消費者庁の調査によれば、食物アレルギーの誤食事例のうち、約7%が「食品表示ミス」に起因すると報告されており、その中でも特定原材料の表示ミスが8割以上を占めている。アレルゲン表示のミスが、リコールの主要な原因の一つとなっている現状がうかがえる。
SNSでは「怖すぎる」「なんでそうなった?」 様々な声が交錯
この一報が報じられると、X(旧Twitter)などのSNSでは瞬く間に情報が拡散され、様々な反応が寄せられた。
最も多く見られたのは、アレルギーを持つ人々やその家族からの切実な声だ。「アレルギー持ちの人には大問題だろうな」「怖すぎる」「これは命に関わる」といった投稿が相次ぎ、表示の信頼性が揺らぐことへの強い不安が示された。
一方で、単純な製造ミスに対する疑問の声も大きい。「なんでそうなった?」「紅鮭と辛子明太子、どうして間違えるのか」といったコメントは、大手食品メーカーの品質管理体制に対する素朴な疑問を投げかけている。
また、消費者の味覚の鋭さを示す過去の事例を思い出す声もあった。2025年12月に江崎グリコの「ポッキー」が自主回収された際、原因は香辛料の匂い移りだったが、それ以前からSNS上では「いつもと味が違う」「焼きそばみたいな味がする」といった消費者の指摘が複数投稿されていた。今回の永谷園の件でも、消費者の「気づき」が問題発見のきっかけとなり得ることの重要性が改めて認識される。
信頼を支える品質管理の徹底を
今回の永谷園の自主回収は、食品表示、特にアレルギー表示の重要性を改めて社会に突きつける形となった。製造工程における一つのミスが、消費者の生命を脅かす事態に直結しかねないという事実。これは食品を扱うすべての事業者にとって、決して他人事ではない。

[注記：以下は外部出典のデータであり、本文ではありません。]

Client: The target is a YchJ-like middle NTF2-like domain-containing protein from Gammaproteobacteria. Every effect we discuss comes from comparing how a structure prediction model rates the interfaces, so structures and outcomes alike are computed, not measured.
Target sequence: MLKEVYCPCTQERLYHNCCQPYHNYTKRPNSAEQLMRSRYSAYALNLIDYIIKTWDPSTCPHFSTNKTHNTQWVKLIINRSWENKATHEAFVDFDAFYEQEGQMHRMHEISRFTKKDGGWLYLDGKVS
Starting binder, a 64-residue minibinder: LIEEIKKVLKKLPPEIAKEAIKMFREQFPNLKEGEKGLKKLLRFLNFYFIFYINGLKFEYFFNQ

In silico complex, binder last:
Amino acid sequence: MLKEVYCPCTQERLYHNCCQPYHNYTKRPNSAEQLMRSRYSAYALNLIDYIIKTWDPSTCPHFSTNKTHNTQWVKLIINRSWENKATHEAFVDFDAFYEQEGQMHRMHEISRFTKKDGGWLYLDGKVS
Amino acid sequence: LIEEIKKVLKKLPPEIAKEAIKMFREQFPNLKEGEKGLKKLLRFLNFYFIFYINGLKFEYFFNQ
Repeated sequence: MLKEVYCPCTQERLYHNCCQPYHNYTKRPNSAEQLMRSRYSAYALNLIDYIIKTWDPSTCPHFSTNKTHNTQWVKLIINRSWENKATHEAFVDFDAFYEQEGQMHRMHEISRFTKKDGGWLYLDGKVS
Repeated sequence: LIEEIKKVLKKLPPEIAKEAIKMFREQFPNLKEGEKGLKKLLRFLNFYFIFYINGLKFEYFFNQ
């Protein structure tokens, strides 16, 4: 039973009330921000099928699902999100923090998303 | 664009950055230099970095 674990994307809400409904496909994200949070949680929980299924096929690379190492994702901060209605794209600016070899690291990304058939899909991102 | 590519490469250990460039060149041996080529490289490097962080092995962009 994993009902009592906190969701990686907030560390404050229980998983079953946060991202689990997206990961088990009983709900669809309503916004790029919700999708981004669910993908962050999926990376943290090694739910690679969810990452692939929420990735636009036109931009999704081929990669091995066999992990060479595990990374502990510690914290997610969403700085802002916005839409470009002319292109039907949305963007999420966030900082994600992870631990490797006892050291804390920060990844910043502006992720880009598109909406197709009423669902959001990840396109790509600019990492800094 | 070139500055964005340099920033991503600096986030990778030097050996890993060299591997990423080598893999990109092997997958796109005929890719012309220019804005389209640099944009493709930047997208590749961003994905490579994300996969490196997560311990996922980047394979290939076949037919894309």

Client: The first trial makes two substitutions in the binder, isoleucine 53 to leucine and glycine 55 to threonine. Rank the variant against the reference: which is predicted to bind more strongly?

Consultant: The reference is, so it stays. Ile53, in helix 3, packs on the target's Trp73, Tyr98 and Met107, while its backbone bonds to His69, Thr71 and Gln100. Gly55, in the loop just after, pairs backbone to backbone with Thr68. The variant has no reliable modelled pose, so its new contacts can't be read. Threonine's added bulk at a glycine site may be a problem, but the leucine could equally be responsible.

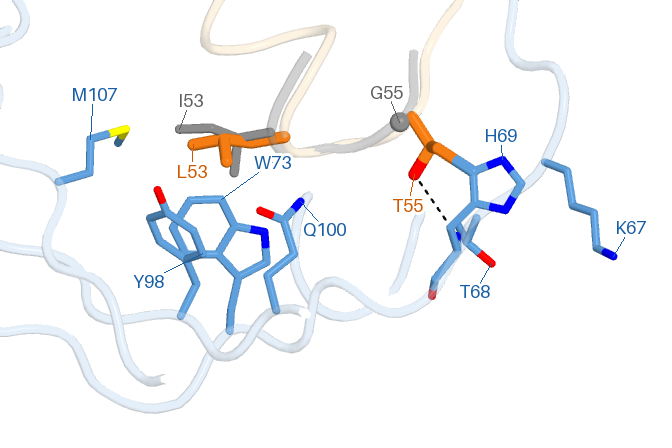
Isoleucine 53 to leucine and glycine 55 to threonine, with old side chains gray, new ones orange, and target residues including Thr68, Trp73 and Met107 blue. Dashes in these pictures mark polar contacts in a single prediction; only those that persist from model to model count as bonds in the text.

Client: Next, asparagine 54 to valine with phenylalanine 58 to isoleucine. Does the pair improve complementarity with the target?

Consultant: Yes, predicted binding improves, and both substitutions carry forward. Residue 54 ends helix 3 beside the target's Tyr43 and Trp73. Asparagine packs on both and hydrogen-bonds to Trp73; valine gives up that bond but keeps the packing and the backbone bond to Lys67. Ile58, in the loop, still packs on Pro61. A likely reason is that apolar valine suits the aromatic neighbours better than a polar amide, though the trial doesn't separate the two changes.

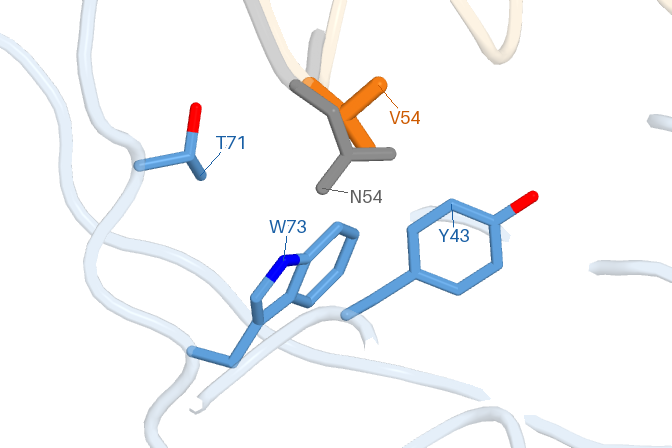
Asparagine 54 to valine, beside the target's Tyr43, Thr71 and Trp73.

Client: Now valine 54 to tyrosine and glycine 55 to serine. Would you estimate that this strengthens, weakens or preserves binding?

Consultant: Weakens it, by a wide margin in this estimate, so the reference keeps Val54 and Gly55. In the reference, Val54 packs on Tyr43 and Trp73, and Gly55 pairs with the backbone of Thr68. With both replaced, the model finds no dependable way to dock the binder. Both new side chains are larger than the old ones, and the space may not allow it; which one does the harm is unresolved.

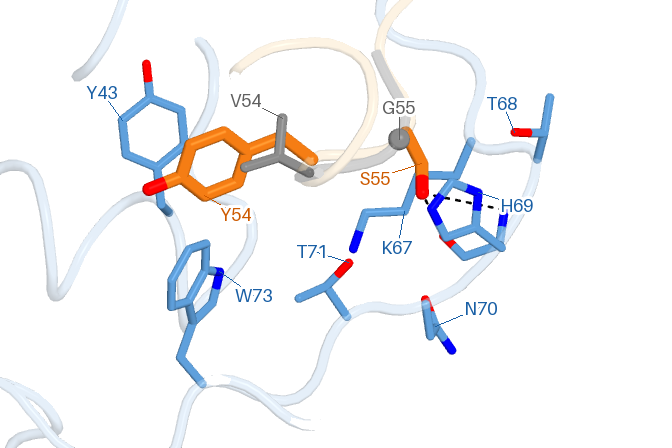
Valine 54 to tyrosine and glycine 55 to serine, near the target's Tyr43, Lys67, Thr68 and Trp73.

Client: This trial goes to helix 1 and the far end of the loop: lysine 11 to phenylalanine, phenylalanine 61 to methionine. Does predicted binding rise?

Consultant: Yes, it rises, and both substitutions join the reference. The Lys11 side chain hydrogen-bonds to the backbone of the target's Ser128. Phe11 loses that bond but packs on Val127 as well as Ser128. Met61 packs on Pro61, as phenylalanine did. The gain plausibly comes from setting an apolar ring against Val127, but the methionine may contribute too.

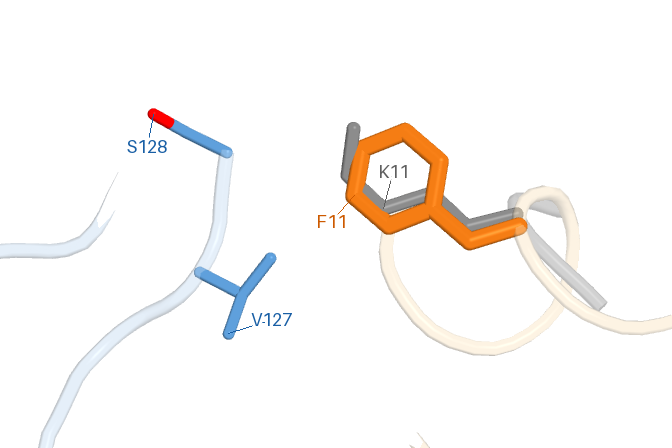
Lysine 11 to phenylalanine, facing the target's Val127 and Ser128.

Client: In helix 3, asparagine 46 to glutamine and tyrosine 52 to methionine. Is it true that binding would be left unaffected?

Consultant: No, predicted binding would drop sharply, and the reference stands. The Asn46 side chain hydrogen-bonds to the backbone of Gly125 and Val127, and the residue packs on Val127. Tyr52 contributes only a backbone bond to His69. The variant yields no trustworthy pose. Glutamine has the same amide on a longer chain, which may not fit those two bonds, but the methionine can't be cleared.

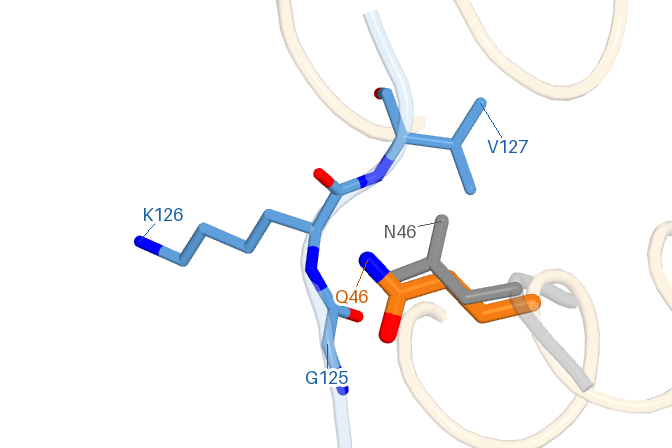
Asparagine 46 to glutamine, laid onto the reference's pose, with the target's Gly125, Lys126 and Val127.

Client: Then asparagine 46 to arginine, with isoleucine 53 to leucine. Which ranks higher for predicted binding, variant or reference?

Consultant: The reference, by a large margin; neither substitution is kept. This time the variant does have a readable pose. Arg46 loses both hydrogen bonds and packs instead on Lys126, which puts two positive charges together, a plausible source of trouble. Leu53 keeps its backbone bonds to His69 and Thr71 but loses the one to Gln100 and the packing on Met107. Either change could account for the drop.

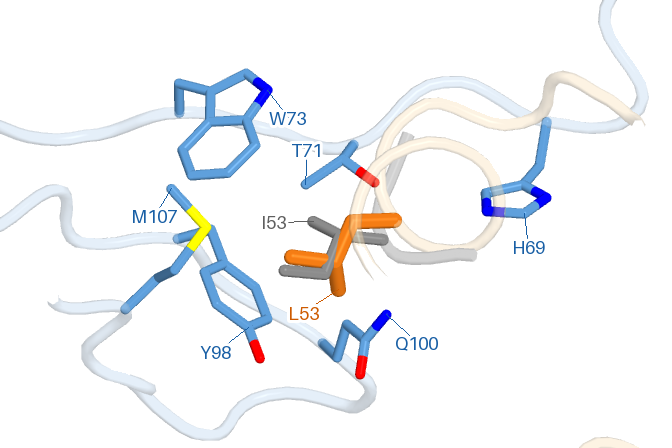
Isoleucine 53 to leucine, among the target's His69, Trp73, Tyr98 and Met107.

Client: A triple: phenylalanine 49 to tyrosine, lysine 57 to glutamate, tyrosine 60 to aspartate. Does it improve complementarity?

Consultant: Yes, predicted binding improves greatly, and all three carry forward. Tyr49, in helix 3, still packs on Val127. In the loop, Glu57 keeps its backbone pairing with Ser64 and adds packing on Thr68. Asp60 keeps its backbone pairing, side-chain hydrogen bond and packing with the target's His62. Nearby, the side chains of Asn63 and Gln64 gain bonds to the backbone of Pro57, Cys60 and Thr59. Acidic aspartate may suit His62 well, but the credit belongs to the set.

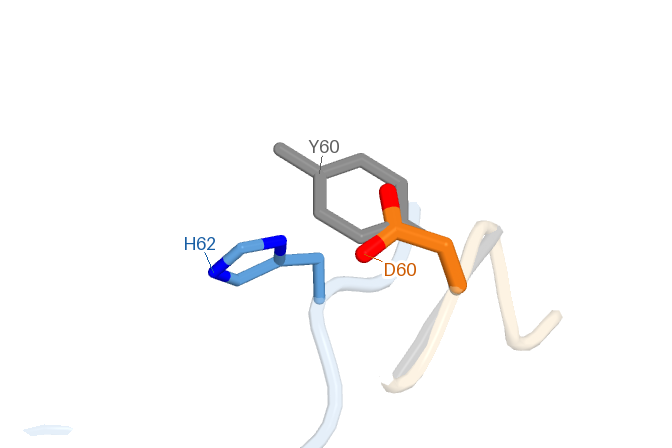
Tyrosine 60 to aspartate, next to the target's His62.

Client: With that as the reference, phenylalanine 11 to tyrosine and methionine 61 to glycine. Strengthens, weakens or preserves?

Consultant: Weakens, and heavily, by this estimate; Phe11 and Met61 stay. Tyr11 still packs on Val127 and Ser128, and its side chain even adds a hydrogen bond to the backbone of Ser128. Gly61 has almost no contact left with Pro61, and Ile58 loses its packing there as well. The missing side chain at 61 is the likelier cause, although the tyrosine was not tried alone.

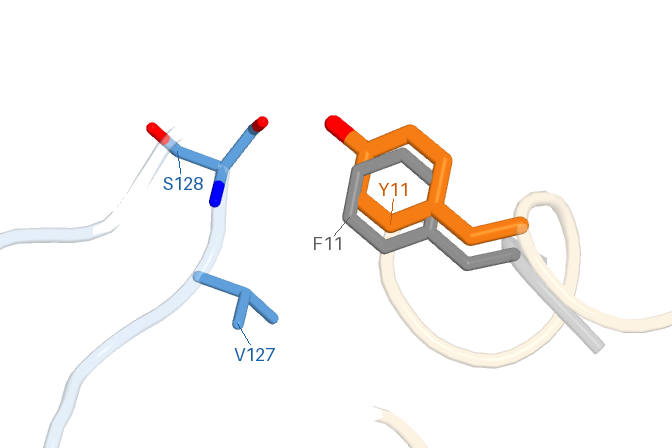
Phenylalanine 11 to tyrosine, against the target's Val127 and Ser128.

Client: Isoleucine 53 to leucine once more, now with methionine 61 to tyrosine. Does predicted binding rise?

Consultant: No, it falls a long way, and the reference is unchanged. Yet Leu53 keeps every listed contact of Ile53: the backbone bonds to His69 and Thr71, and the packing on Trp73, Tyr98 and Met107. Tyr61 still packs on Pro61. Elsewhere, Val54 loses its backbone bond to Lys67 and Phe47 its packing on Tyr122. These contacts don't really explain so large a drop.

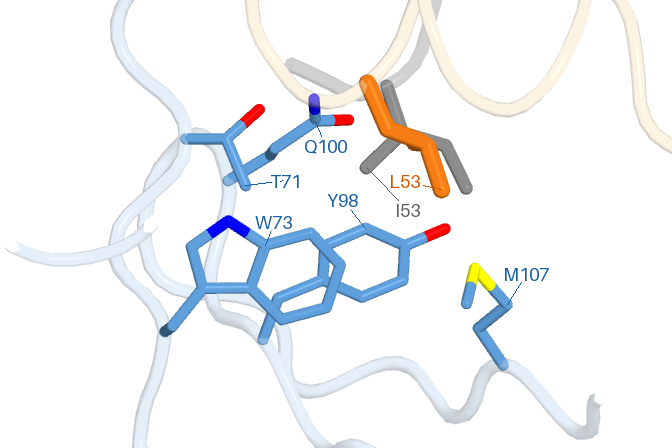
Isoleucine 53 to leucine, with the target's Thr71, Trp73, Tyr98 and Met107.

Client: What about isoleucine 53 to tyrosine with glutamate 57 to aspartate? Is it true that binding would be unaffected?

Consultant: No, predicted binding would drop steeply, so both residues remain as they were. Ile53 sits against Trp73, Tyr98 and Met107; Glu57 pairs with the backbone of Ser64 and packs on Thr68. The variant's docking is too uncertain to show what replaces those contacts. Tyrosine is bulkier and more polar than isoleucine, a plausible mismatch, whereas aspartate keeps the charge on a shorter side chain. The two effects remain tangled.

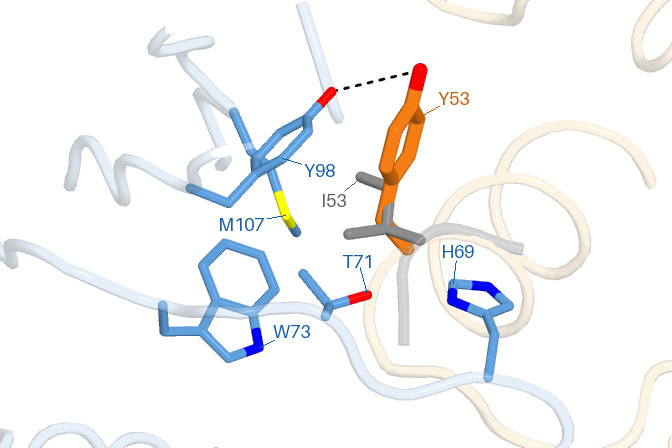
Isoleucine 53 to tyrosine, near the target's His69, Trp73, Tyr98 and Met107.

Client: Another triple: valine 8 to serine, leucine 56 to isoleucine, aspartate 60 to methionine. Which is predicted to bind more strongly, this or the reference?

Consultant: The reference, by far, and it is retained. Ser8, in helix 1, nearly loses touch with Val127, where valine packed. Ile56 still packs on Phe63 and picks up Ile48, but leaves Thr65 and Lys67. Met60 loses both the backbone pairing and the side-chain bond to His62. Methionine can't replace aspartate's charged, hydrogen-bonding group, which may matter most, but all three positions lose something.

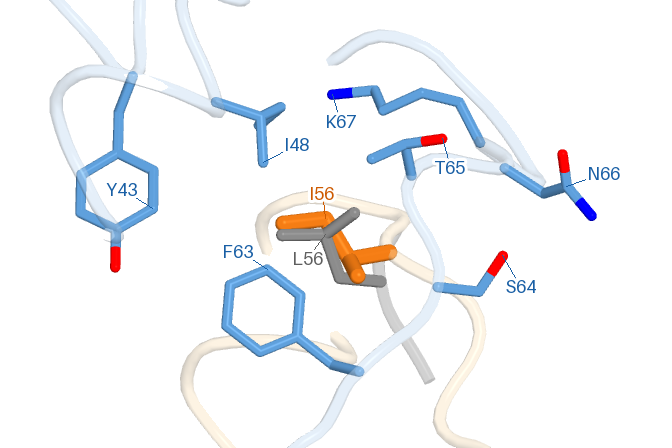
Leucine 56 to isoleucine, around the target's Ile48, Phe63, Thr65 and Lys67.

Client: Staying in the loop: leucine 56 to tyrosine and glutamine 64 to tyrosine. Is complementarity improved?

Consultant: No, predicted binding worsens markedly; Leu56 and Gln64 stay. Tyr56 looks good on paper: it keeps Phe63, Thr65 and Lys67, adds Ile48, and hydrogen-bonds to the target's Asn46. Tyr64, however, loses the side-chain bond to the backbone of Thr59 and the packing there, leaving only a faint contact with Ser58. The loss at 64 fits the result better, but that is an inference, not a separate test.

企業による迅速な情報公開と自主回収は、被害拡大を防ぐための最低限の責務である。しかし、より重要なのは、このような事態を未然に防ぐための徹底した品質管理体制の構築と、従業員一人ひとりへの教育であることは言うまでもない。消費者が安心して食卓を囲める社会の実現に向け、企業側のさらなる努力が求められる。そして我々消費者も、食品表示に関心を持ち、異変を感じた際には声を上げることの重要性を、今回の事例は示唆しているのではないだろうか。